▶ **WHAT IS NEEDED**
Output, word for word, the line that contains "All structures and" and all lines following it to the end of the listing. Drop the pictures.

*** EXERCISE MATERIAL Section Begins ***

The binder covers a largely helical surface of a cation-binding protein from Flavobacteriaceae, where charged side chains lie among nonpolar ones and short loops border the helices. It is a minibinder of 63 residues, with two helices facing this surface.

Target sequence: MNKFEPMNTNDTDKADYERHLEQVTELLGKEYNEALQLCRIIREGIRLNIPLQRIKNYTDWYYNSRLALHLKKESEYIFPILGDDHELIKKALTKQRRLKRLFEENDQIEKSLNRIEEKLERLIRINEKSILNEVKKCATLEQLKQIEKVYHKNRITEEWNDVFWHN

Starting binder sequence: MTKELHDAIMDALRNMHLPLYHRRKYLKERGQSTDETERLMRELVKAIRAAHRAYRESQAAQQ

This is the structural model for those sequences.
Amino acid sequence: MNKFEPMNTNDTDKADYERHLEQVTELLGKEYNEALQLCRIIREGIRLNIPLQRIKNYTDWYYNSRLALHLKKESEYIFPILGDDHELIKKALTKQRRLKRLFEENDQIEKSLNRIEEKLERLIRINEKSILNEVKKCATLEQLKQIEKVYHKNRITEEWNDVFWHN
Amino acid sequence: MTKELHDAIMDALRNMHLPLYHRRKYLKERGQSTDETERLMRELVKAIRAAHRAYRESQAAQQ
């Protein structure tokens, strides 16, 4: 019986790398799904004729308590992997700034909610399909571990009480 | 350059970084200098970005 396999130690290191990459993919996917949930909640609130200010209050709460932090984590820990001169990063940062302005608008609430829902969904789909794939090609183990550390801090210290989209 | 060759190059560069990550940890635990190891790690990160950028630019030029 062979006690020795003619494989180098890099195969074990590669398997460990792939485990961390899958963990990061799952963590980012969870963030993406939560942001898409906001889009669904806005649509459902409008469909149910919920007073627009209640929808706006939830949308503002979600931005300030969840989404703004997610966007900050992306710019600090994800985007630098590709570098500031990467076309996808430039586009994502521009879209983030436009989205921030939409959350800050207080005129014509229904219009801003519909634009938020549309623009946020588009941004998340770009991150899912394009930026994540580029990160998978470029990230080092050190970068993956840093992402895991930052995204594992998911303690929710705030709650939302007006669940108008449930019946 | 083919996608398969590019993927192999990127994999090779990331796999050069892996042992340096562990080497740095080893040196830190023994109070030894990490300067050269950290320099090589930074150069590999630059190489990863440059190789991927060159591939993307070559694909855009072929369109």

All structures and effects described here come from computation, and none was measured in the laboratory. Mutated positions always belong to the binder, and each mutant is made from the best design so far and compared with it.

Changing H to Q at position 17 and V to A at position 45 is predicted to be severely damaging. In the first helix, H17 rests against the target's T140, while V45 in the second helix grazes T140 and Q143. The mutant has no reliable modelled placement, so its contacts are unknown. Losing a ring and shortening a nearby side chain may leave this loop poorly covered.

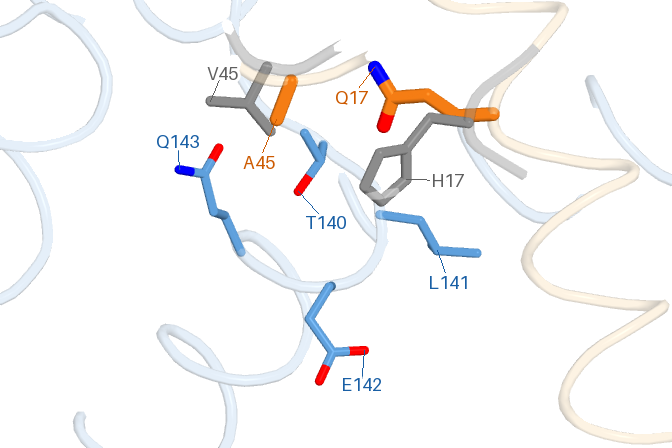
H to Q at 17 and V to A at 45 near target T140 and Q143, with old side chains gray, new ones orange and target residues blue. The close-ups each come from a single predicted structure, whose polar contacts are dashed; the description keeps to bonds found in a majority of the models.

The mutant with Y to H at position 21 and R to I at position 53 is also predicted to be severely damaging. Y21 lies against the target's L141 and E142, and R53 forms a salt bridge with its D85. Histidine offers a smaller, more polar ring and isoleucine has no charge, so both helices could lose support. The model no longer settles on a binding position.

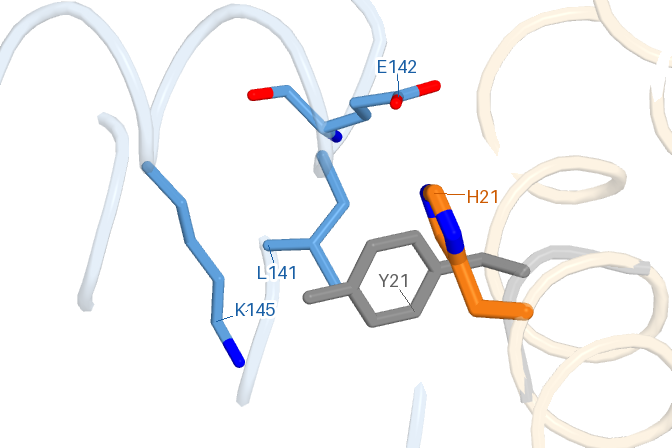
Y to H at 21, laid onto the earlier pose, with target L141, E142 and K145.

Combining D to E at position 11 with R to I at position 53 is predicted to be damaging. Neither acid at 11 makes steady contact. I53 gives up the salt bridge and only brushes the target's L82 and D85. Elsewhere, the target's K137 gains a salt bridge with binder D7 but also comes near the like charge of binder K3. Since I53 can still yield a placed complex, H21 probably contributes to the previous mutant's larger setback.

*** EXERCISE MATERIAL Section Ends ***

▶ **THE ANSWER**
All structures and effects described here come from computation, and none was measured in the laboratory. Mutated positions always belong to the binder, and each mutant is made from the best design so far and compared with it.

Changing H to Q at position 17 and V to A at position 45 is predicted to be severely damaging. In the first helix, H17 rests against the target's T140, while V45 in the second helix grazes T140 and Q143. The mutant has no reliable modelled placement, so its contacts are unknown. Losing a ring and shortening a nearby side chain may leave this loop poorly covered.

H to Q at 17 and V to A at 45 near target T140 and Q143, with old side chains gray, new ones orange and target residues blue. The close-ups each come from a single predicted structure, whose polar contacts are dashed; the description keeps to bonds found in a majority of the models.

The mutant with Y to H at position 21 and R to I at position 53 is also predicted to be severely damaging. Y21 lies against the target's L141 and E142, and R53 forms a salt bridge with its D85. Histidine offers a smaller, more polar ring and isoleucine has no charge, so both helices could lose support. The model no longer settles on a binding position.

Y to H at 21, laid onto the earlier pose, with target L141, E142 and K145.

Combining D to E at position 11 with R to I at position 53 is predicted to be damaging. Neither acid at 11 makes steady contact. I53 gives up the salt bridge and only brushes the target's L82 and D85. Elsewhere, the target's K137 gains a salt bridge with binder D7 but also comes near the like charge of binder K3. Since I53 can still yield a placed complex, H21 probably contributes to the previous mutant's larger setback.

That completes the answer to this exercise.